The structure of the device 2 is most easily understood from FIG. 2. The 
device is primarily made from an elasticized woven fabric 30 typical of 
the fabrics from which conventional elastic bandages are made. Embedded 
within the fabric 30 are one or more pockets 4 containing the heatable 
composition 6. The composition is normally a "semi-solid" material, which 
for the purposes of this invention will be considered to be any material 
which has the consistency, flexibility and thixotropic properties of 
materials commonly referred to as "gels" or "slushes," and which has a 
reasonably high heat capacity sufficient to retain and emit significant 
quantities of heat over a prolonged period. There are a number of 
materials known for this purpose, some of which are commercially 
available. Typically they are water-based materials containing significant 
quantities of dihydric alcohols, commonly propylene glycol. The water 
content will normally be on the order of about 60-90 percent by weight of 
the composition, with most of the balance being the dihydric alcohol. The 
composition may also contain various small quantities of stabilizers, 
dyes, biocides and the like. Typical compositions are illustrated in a 
number of publications including Dunshee, U.S. Pat. No. 4,953,550 (1990); 
Mellan, Polyhydric Alcohols (1962), especially pages 46-71, and Monick, 
Alcohols: Their Chemistry, Properties and Manufacture (1968), especially 
Chapter 4. Those skilled in the art will immediately recognize other 
compositions, in addition to the water/dihydric alcohol compositions, 
which will have the desired properties described and which will be usable 
in this invention. Preferably the materials used in composition 6 will be 
non-toxic, non-corrosive and otherwise inert or harmless, so that they 
will not degrade the device 2 and, if a leak should develop, they will not 
harm the patient, medical personnel or equipment. 

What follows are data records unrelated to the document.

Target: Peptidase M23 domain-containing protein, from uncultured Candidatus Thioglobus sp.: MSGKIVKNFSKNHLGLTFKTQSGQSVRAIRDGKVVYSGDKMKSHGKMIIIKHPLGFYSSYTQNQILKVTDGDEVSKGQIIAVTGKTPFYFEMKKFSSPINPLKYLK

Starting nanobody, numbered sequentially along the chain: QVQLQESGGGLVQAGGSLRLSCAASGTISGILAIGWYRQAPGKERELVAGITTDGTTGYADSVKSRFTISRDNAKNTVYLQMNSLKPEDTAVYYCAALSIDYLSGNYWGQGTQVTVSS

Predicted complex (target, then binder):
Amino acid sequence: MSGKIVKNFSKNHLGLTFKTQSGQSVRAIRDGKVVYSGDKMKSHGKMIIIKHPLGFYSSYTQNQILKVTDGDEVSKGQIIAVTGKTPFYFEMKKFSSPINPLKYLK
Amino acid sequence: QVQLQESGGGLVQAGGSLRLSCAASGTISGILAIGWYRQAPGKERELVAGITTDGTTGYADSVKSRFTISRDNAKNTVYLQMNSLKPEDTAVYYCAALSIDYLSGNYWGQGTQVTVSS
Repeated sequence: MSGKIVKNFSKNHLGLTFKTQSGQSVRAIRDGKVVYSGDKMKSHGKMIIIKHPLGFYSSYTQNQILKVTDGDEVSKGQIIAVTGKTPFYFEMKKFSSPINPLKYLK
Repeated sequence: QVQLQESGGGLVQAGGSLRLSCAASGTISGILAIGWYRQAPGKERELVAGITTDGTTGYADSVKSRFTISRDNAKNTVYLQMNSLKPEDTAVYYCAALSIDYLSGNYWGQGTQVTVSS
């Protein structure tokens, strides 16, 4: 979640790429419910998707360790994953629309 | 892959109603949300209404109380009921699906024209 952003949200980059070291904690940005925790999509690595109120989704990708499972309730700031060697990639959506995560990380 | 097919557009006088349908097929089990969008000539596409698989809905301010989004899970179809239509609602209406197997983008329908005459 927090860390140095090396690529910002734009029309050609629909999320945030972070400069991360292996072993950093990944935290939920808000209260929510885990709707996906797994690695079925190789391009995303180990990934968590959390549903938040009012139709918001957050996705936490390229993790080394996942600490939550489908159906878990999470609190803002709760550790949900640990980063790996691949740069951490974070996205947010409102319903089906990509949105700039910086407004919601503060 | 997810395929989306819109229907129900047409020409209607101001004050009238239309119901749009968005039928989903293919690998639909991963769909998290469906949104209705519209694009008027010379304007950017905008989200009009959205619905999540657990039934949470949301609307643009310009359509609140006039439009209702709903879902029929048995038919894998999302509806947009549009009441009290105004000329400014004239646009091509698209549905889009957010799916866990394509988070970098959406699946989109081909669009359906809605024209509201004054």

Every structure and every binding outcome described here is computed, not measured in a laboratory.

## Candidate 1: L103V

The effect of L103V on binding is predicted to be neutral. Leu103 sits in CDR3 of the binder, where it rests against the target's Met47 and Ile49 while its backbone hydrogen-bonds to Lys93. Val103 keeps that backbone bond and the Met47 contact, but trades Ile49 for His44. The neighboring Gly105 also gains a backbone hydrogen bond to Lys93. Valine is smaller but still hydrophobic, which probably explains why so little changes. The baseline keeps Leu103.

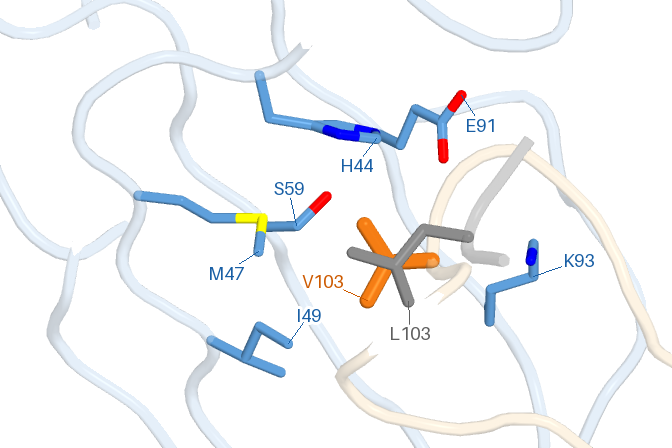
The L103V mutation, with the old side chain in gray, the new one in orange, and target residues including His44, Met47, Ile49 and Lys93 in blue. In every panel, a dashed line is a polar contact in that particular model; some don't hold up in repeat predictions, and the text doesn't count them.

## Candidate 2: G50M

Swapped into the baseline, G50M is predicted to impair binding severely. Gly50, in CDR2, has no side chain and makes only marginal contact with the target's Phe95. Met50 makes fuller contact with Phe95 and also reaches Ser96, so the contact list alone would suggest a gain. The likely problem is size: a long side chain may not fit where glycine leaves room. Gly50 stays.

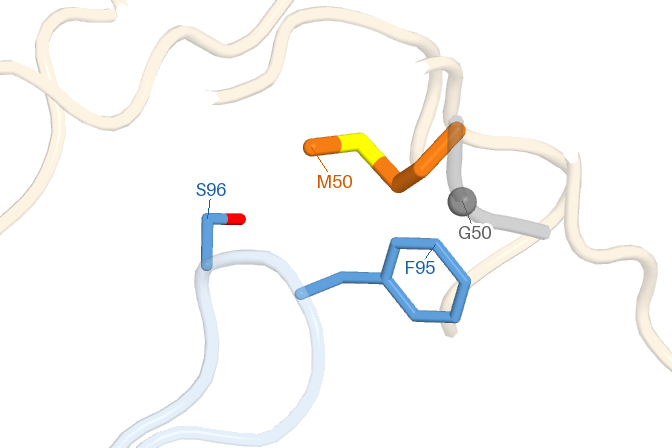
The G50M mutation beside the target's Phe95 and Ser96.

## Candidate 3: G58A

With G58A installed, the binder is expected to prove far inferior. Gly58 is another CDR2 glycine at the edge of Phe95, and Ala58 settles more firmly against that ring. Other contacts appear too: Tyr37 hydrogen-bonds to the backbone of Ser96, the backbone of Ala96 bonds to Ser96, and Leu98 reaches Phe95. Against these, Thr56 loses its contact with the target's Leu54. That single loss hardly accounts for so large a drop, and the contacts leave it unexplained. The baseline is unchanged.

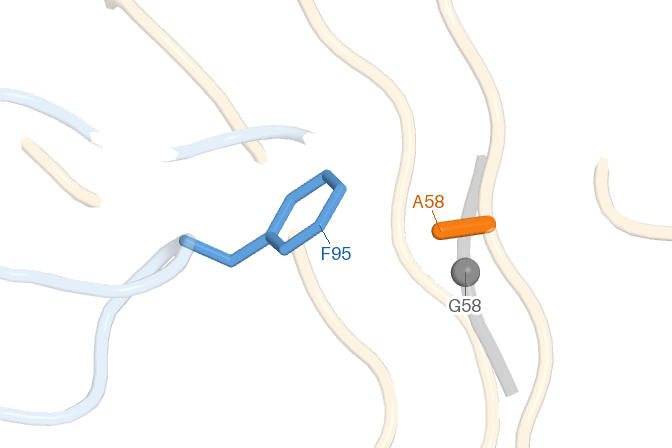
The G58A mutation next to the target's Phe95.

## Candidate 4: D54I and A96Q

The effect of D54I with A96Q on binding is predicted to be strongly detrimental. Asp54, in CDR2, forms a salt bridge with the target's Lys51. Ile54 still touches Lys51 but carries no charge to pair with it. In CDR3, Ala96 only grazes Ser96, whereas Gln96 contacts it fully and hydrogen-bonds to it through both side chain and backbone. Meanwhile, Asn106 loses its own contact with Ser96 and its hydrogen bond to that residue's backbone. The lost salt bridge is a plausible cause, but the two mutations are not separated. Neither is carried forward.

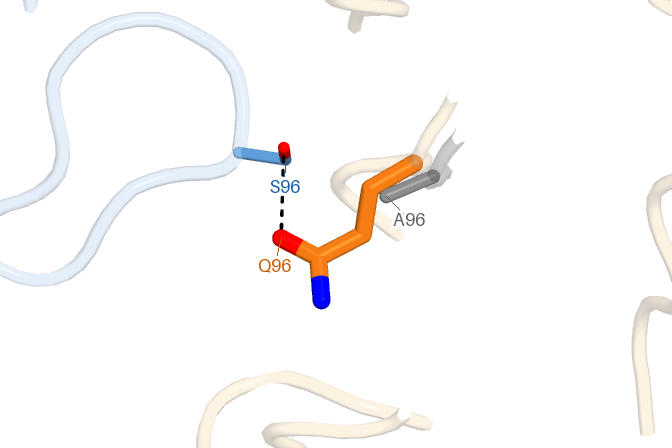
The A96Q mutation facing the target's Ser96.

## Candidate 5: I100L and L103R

It will also be recognized that both the composition 6 and the fabric 30 
must be such that they are not harmed or degraded by heating in the 
heating device 8. The composition 6 must also be such that heating to the 
desired temperature does not generate any significant amount of gas or 
vapor which would cause the pocket 4 to be ruptured or otherwise cause any 
of the composition 6 to leak. Depending on the degree of solidity of the 
composition 6 and the nature of the fabric 30 one may optionally also 
include a liner or pouch 26 surrounding the composition 6 between the 
composition 6 and the fabric 30. Typical materials and configurations are 
shown in the Dunshee patent mentioned above. It may be desirable to have 
the entire fabric 30 covered with an outer protective layer 22 (only a 
portion of which is shown). Layer 32 could be mace of an elasticized 
canvas material with a plastic material incorporated therein, to resist 
the accumulation of dirt or grime because of repeated handling or of being 
thrown aside during the haste which necessarily accompanies many medical 
procedures, and which also permits ready cleaning of the surface. 

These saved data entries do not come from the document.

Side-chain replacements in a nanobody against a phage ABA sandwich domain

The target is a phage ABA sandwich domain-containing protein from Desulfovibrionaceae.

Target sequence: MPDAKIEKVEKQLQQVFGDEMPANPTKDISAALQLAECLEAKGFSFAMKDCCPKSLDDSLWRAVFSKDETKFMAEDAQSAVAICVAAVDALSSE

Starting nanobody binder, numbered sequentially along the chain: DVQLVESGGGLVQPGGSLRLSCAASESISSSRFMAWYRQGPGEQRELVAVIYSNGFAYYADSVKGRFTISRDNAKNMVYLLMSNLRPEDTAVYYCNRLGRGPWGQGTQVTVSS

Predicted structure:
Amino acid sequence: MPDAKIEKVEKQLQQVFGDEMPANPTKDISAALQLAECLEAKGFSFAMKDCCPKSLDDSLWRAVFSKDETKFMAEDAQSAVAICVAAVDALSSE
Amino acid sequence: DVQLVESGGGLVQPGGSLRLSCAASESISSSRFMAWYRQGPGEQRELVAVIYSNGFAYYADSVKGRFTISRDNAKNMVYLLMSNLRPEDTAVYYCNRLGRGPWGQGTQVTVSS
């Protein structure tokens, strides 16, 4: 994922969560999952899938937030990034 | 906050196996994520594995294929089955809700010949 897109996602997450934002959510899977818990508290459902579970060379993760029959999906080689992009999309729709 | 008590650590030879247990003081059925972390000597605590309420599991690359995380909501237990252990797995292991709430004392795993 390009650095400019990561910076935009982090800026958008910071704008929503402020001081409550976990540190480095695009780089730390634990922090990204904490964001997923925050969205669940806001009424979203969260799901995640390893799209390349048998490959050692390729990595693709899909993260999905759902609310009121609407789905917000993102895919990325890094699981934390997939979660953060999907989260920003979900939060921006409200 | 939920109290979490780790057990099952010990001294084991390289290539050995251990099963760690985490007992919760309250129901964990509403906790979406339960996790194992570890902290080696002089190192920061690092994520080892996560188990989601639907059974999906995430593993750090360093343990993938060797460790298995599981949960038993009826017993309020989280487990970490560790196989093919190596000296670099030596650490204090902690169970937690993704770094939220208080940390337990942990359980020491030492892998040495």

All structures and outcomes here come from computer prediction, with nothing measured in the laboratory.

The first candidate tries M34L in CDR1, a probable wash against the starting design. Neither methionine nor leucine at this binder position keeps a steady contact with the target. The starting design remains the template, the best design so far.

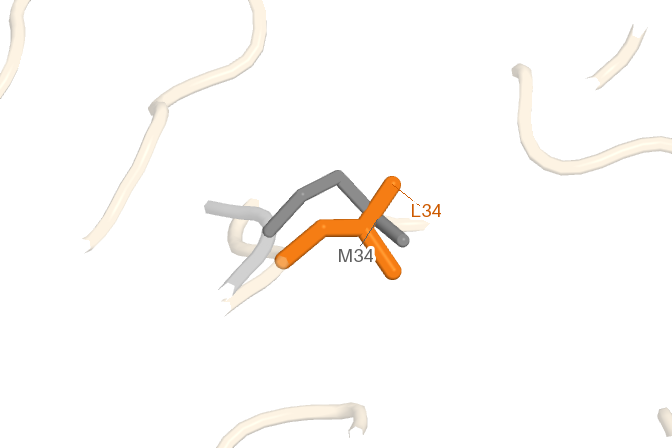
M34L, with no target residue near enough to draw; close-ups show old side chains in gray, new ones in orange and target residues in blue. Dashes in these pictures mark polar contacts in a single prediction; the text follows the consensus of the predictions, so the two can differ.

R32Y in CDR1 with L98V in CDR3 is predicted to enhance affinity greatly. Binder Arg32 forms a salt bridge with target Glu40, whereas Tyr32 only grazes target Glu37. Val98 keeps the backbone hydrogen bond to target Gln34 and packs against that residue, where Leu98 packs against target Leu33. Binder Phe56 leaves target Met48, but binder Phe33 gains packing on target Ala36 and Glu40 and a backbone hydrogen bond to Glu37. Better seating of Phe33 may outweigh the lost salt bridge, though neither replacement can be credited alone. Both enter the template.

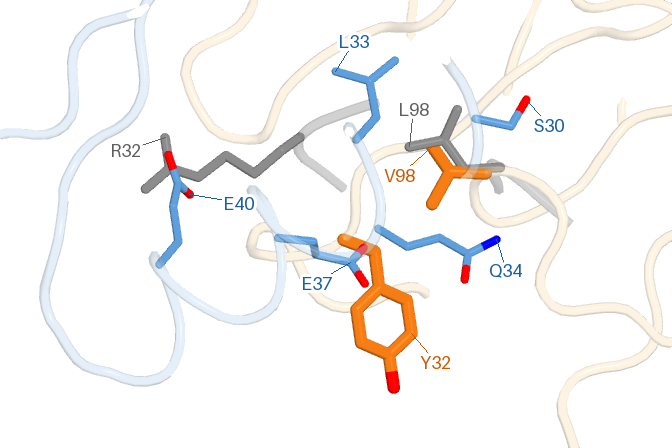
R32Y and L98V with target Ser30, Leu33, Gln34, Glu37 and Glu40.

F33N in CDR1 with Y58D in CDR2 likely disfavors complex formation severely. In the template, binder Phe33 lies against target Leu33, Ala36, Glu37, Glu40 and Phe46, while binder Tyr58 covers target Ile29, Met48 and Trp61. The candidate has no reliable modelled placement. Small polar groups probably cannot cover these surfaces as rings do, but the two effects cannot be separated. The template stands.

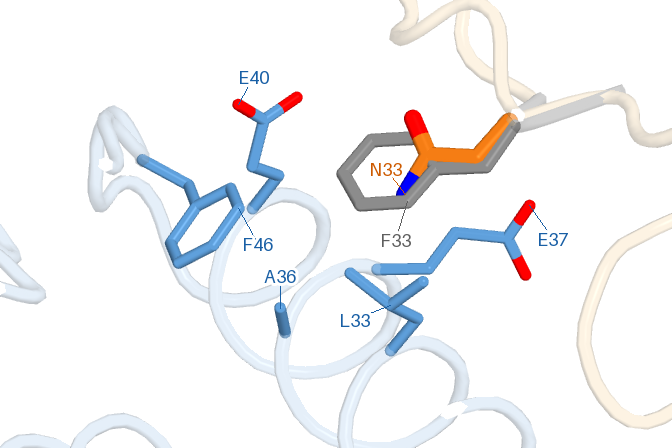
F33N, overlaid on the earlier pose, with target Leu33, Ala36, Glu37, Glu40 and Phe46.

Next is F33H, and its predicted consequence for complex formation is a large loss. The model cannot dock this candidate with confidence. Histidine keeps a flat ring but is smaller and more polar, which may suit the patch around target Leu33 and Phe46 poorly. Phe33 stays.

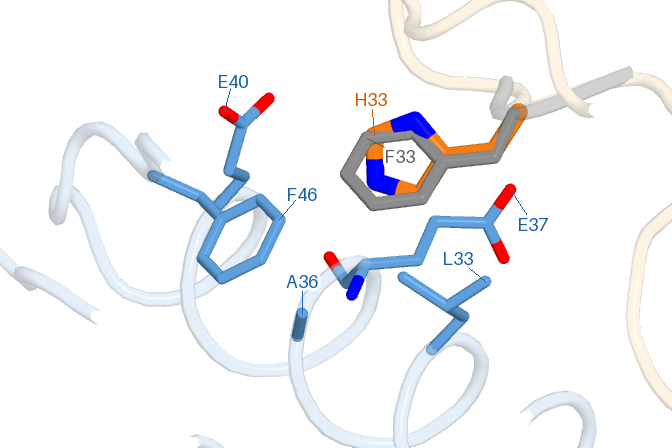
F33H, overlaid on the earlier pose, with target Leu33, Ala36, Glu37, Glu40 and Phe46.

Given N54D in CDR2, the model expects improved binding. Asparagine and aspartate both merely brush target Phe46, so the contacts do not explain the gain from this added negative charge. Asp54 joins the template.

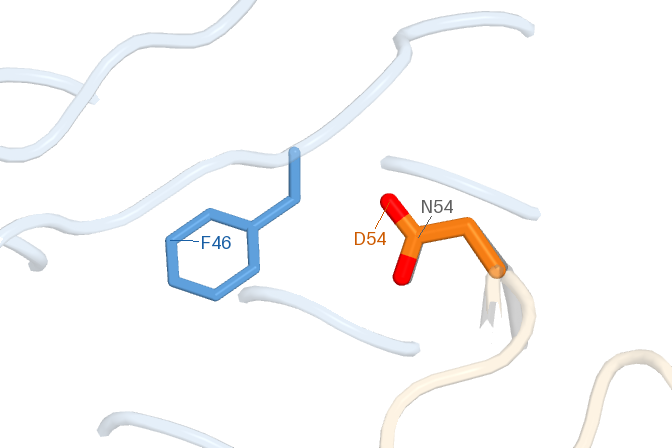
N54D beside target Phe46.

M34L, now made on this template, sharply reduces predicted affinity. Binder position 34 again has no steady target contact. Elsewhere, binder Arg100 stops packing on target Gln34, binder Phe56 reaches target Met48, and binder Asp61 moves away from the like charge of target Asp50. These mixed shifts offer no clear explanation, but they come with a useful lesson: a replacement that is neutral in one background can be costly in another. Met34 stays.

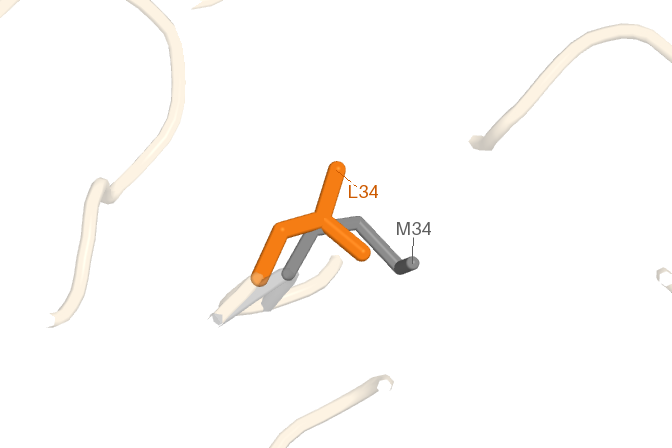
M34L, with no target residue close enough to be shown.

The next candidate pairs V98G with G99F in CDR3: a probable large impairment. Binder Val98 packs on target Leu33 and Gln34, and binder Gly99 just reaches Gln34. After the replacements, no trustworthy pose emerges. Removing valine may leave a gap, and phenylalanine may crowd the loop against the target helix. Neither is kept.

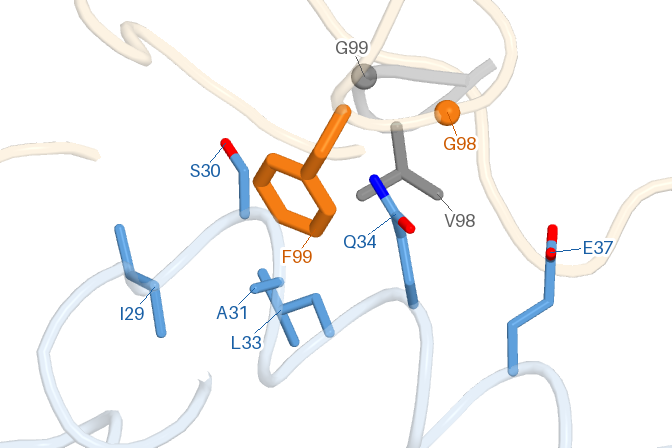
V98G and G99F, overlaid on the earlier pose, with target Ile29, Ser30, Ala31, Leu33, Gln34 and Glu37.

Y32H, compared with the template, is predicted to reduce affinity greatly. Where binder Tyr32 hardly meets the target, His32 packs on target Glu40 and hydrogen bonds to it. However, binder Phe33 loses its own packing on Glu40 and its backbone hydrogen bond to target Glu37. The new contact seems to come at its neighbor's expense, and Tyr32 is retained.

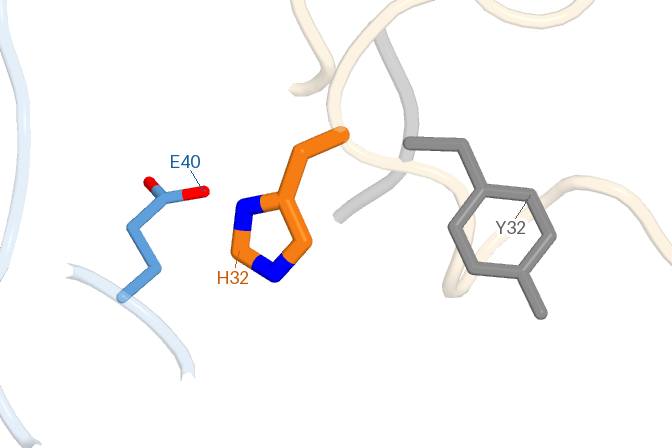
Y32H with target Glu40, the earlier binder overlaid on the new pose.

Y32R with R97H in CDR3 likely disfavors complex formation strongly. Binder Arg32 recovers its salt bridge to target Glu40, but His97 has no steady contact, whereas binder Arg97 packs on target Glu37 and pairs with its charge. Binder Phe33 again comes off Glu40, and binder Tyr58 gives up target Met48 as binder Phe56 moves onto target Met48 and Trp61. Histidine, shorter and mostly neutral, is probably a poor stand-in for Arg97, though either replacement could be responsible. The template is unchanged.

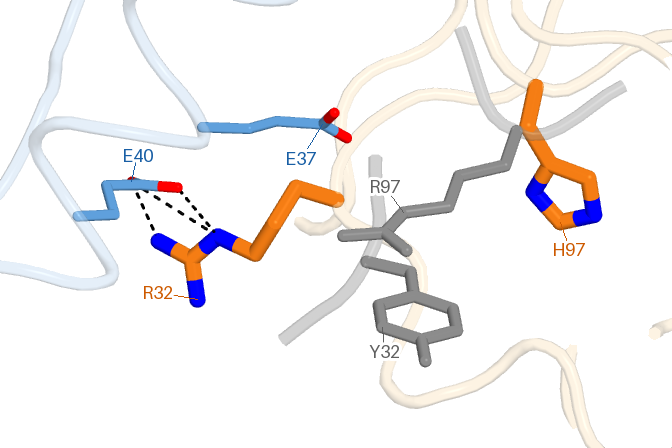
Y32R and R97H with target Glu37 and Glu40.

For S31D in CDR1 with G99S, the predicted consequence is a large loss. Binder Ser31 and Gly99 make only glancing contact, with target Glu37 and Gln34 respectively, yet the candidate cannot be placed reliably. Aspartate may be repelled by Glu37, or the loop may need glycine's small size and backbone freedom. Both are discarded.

In addition, one may wish to have an layer of insulating material 32' 
placed on the exterior of the device 2 on the side which will be opposite 
the surface which is to contact the conduit 14, in order to help retain 
heat within composition 6 and to avoid loss of heat to the ambient 
surroundings. Such will be feasible, however, only if such an insulating 
layer has sufficient flexibility and elasticity to be stretched and 
secured as required for securing device 2 in the present method. 
A typical device 2 which can be used in the process of this invention is 
one sold commercially under the tradename "Champ Hot Wrap" by Carolon 
Company of Winston-Salem, N.C. 
It will be evident to those skilled in the art that there are a number of 
embodiments of this invention which, while not expressly set forth above, 
are clearly within the scope and spirit of the invention. The above 
description is therefore intended to be exemplary only, and the scope of 
the invention is to be limited solely by the appended claims.